Queen Christina

Swedish queen Drottning Kristina portrait by Sébastien Bourdon stor.jpg

Queen Christina is undoubtedly one of the most fascinating characters from history. Her parents’ only child, she became queen at the age of 6 when her father, Gustavus Adolphus, was killed in battle. She was raised to rule and had a passion for work, habitually rising early and studying late into the night. Highly educated and intellectually curious, Christina considered herself not an example of what women could accomplish but rather an exception; she considered women generally weak, ruled by passions, and unfit to rule.

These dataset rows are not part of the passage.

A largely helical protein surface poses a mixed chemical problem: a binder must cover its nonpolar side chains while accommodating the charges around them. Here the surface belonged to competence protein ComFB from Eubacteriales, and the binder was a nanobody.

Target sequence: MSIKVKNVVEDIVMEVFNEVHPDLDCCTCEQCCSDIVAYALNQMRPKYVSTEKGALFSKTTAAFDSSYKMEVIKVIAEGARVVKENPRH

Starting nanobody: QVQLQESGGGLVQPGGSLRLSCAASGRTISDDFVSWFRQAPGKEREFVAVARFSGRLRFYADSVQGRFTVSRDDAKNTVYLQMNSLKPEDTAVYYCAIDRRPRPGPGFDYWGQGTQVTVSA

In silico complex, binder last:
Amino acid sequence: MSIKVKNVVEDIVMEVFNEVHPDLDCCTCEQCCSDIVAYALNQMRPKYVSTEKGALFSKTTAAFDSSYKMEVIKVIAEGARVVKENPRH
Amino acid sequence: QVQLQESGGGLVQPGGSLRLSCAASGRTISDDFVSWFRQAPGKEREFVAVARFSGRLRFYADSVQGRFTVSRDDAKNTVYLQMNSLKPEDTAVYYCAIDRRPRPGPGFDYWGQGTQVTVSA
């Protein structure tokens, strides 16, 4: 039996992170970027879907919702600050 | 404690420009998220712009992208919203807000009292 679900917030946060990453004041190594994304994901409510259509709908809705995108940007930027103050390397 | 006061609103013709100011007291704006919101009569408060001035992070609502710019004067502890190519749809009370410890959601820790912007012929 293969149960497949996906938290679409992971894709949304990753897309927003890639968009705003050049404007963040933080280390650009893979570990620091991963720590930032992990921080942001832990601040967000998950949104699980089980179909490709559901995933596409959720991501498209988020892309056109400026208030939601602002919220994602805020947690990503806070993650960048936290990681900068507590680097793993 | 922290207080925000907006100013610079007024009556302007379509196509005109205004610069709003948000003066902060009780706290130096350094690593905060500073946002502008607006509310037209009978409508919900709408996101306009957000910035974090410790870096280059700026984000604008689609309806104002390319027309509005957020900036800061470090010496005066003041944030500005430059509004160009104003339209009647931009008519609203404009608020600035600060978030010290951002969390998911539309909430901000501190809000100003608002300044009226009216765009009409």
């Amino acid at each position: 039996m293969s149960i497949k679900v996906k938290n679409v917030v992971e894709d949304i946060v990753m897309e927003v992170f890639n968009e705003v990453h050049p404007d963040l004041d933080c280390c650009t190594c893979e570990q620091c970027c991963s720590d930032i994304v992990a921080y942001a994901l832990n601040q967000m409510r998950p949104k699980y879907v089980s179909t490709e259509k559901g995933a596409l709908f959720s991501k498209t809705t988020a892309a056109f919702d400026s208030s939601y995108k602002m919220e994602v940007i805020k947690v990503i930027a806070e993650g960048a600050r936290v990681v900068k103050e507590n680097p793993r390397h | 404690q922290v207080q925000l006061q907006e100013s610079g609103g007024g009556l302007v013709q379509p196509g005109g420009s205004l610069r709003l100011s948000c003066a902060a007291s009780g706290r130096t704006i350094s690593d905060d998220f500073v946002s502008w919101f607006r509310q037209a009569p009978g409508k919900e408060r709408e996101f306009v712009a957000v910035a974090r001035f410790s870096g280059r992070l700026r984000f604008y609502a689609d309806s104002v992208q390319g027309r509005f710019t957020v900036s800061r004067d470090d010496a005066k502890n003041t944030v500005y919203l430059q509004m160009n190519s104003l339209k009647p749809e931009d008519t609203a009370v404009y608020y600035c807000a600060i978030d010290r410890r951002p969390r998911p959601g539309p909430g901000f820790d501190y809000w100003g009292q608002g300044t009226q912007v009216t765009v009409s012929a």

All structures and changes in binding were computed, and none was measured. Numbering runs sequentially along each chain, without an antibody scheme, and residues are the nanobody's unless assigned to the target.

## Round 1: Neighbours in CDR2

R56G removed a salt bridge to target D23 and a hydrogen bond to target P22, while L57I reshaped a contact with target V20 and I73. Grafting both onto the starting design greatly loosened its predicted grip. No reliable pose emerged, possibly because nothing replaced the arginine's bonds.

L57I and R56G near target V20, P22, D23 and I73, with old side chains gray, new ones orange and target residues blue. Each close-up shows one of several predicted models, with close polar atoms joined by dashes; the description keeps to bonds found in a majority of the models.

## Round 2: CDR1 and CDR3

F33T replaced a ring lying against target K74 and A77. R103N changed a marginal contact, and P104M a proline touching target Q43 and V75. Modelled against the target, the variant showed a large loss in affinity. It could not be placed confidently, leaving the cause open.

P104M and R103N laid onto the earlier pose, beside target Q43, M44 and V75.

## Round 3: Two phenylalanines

Christina attained her majority in 1644, just as the Congress of Westphalia was beginning. She became involved in a power struggle with Axel Oxenstierna, the chancellor of the realm since 1612 and the person most responsible for Christina’s own education. They quarrelled over the best policy to adopt, with Christina generally favouring one more sympathetic to French interests.

The appointment of Pierre Chanut as French ambassador to Sweden proved a turning point in Christina’s life. She became close friends with Chanut and was introduced to leading currents in French thought. It was probably around this time that she conceived the idea of converting to Catholicism.

Christina developed a distaste for marriage in which she conceived the woman’s role as passive and subordinate. However, without marriage she could not conceive a legitimate heir, which was a primary duty of any monarch. Eventually she decided to designate her cousin, Charles Gustav, as heir and to abdicate the throne. Soon after leaving Sweden, she converted to Catholicism and travelled to Rome, where she lived for most of the rest of her life.

Christina’s role in the negotiations at Westphalia was ambiguous. She was generally less hard-line than Oxenstierna, and certainly had less interest in orthodox Lutheranism or supporting Lutheran estates in the Empire. More important than any specific policy, however, was the fact that Christina favoured the plenipotentiary Johan Adler Salvius and corresponded separately with him, while Axel Oxenstierna did the same with his son, Johan, who was also present in Osnabrück. This division at the court exacerbated the conflict in Westphalia and made it difficult for Sweden to pursue a completely coherent policy.